Merseyside Asbestos Victim Sues Government

A retired Merseyside dock worker who suffers from an asbestos-related illness has succeeded in the High Court with a decision allowing him to sue the Government for compensation.

Robert Thompson, 65, of Scarisbrick, near Southport, won the right to take legal action along with docker's widow Winifred Rice, of Ormskirk, Lancashire.

As reported in the BBC's News Website, the court apparently ruled that the Department of Trade and Industry was responsible for dockers' safety in the 1950s and 1960s. But, interestingly, the DTI were also granted leave to appeal.

Employment on a casual basis under the National Dock Labour Board scheme, set up by the Government in the late 1940s to organise labour arrangements at ports, continued until 1967.

This gave lawyers acting for the DTI, which now has responsibility for the former dock labour boards, an argument that the boards were not employers, but simply hired and arranged labour for shipping and stevedoring companies.

Many dockers unloaded raw asbestos from ships.

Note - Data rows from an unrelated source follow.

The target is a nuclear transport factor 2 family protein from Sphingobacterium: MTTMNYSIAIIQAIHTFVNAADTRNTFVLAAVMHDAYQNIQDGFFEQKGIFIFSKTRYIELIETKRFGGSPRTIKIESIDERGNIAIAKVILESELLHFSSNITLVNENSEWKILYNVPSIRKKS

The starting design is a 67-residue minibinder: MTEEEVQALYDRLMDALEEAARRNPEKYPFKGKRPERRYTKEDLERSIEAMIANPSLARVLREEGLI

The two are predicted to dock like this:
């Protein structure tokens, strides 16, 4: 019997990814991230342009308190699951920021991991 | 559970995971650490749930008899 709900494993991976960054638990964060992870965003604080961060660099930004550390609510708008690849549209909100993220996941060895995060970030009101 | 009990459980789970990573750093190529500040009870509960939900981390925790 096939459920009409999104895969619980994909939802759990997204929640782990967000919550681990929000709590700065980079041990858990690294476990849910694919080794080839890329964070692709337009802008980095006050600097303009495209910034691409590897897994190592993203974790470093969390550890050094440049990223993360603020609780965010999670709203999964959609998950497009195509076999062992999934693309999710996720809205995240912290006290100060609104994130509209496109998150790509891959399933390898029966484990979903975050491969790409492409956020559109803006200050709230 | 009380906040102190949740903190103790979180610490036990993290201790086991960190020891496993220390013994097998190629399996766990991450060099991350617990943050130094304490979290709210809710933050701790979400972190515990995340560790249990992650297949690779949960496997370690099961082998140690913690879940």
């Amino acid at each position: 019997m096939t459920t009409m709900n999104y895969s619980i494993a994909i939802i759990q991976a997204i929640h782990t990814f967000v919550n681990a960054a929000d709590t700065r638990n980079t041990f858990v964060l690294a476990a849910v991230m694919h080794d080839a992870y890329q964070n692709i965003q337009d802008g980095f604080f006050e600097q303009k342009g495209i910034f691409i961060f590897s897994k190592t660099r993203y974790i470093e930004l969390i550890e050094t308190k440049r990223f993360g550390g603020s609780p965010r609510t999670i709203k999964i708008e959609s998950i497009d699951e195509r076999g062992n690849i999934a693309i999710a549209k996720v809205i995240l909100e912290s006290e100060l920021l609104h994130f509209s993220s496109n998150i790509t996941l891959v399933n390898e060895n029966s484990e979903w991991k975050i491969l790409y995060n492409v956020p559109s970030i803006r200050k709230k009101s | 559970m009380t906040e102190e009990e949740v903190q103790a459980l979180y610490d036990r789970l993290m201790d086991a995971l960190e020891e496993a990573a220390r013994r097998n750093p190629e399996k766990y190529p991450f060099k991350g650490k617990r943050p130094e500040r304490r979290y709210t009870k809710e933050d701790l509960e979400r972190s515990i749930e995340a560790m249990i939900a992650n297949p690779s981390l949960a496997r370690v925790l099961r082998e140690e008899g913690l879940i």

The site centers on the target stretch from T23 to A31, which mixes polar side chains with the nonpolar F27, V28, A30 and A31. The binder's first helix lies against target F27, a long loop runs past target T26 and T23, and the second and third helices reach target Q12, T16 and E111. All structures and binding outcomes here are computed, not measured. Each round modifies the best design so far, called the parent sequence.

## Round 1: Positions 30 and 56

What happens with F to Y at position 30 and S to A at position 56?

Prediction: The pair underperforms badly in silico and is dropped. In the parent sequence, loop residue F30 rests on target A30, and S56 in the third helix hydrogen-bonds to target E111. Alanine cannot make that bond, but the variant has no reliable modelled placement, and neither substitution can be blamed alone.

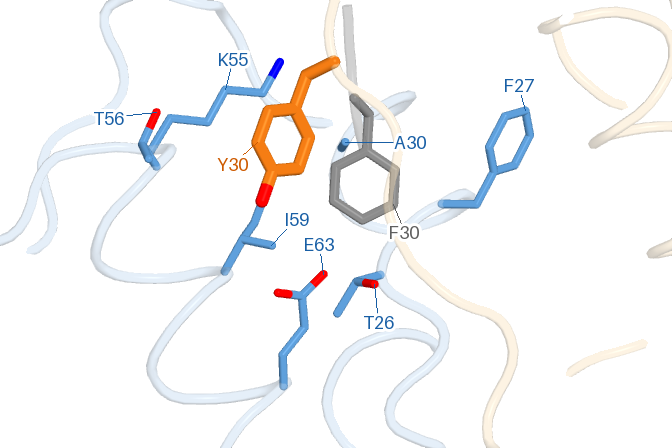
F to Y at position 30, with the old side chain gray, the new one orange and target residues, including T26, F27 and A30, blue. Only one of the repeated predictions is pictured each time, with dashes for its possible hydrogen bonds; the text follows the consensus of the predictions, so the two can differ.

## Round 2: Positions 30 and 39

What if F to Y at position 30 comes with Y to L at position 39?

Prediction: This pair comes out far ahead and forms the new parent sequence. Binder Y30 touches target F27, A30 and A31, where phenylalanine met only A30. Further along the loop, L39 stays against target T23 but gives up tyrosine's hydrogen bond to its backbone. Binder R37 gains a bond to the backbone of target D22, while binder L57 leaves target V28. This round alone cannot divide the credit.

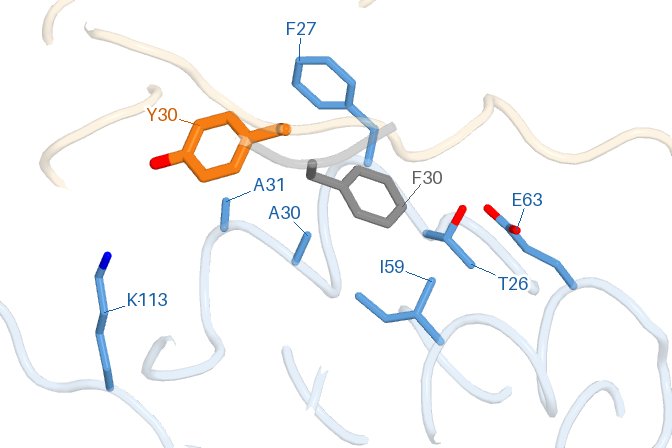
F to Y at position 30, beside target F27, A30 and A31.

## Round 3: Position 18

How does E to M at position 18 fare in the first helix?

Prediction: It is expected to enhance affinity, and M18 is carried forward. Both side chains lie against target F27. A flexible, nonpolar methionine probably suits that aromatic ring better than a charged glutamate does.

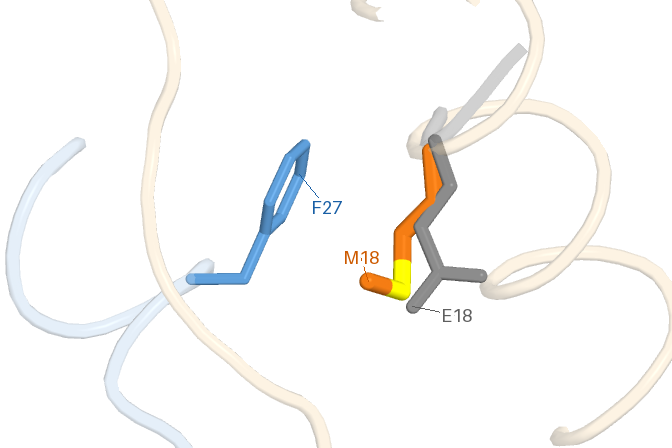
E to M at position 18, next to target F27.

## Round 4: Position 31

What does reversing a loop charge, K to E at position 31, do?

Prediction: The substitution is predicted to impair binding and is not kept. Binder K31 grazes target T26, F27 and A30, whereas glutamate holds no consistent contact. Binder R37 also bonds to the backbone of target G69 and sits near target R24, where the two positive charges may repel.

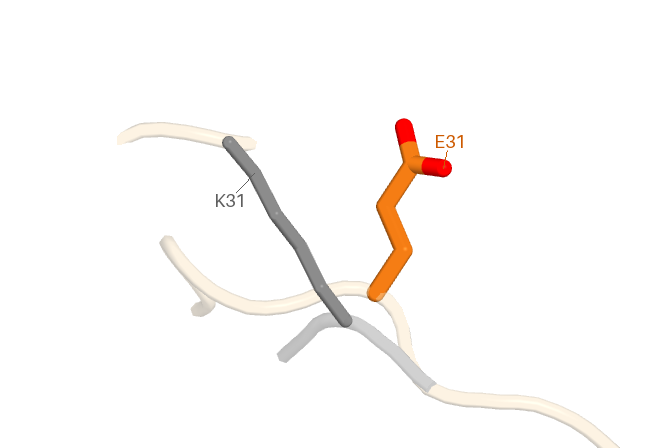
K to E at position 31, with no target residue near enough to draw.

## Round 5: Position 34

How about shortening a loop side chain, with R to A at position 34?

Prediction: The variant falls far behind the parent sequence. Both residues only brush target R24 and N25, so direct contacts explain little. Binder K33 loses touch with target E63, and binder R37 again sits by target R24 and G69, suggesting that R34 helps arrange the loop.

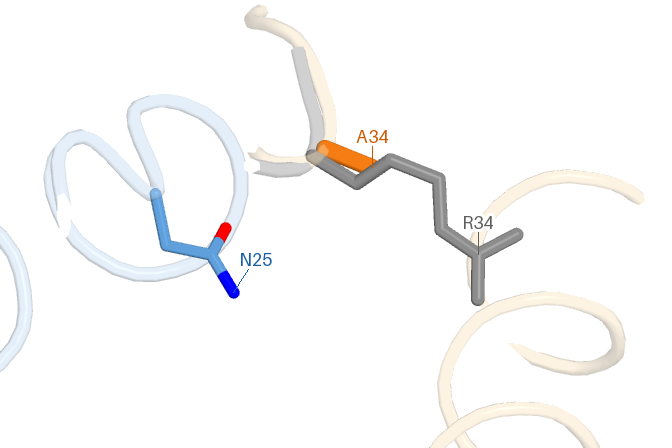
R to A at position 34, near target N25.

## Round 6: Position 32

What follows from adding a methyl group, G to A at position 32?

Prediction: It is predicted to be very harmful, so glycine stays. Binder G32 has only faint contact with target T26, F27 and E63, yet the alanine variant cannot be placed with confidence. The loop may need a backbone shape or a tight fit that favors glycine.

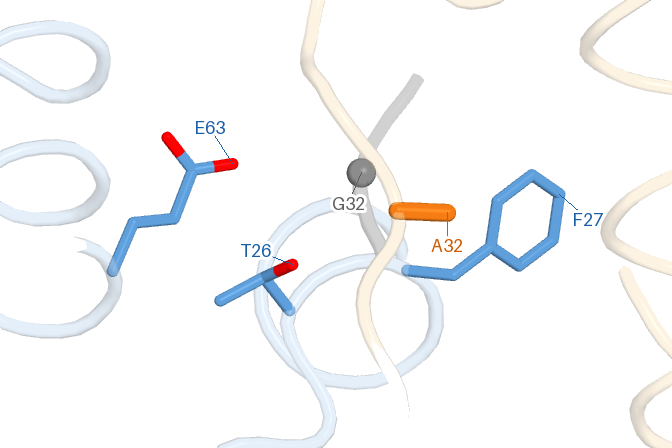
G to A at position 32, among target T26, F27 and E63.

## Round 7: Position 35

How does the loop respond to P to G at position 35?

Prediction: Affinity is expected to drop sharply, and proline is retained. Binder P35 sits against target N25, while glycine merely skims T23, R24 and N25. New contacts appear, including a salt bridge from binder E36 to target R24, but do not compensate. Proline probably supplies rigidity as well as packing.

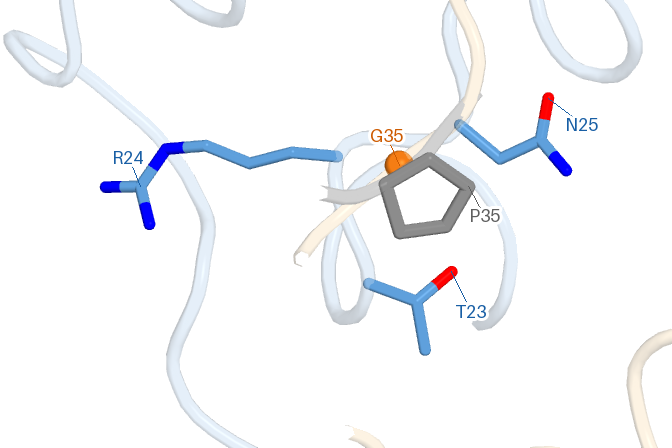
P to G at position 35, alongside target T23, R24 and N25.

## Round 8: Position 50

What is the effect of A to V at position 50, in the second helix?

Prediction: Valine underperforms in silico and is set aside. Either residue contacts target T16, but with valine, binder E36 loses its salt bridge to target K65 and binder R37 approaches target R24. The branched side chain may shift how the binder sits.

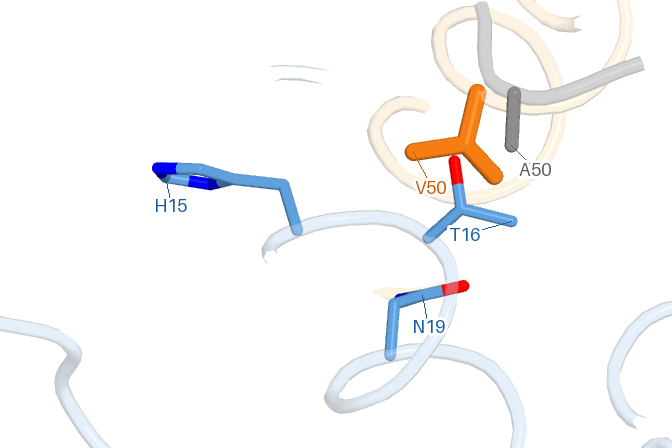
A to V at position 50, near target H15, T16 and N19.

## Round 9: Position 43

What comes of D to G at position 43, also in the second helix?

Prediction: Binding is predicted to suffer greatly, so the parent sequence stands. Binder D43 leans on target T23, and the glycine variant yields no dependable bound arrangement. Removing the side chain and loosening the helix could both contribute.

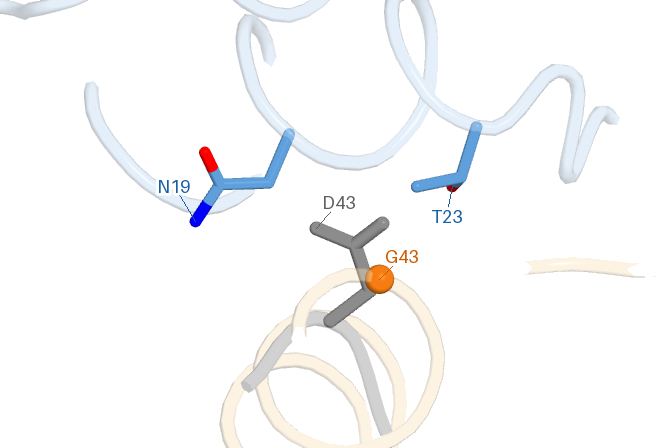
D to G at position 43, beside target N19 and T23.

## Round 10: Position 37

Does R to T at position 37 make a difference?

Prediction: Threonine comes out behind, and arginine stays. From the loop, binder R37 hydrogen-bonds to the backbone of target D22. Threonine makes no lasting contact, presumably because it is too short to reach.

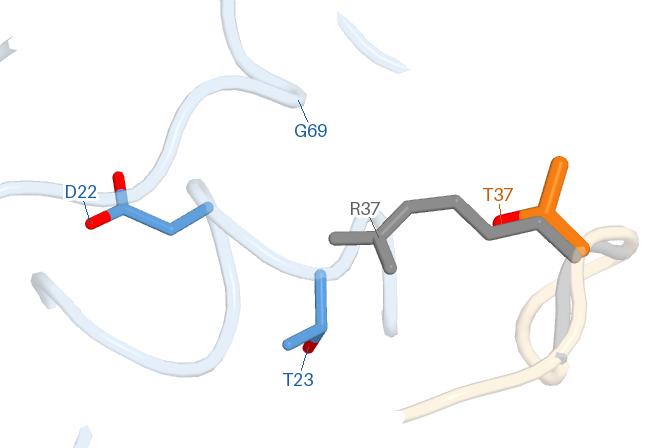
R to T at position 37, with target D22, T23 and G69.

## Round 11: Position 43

"The dock labour board put us in a pen like cattle, we were picked out and sent to unload the asbestos from the ships in the docks," said Mr Thompson.

"If we refused to go on the ships we were sacked. The asbestos was floating around everywhere. The dock labour board must have known they were sending us into danger."

Mrs Rice, whose husband Edward died of asbestos cancer mesothelioma in 2000, added: "The last thing Edward said before he died was that I had to go on with his case.

"It's so important that someone takes responsibility for what happened to him - the illness changed him from a healthy 15-stone man to a six-stone shadow of himself.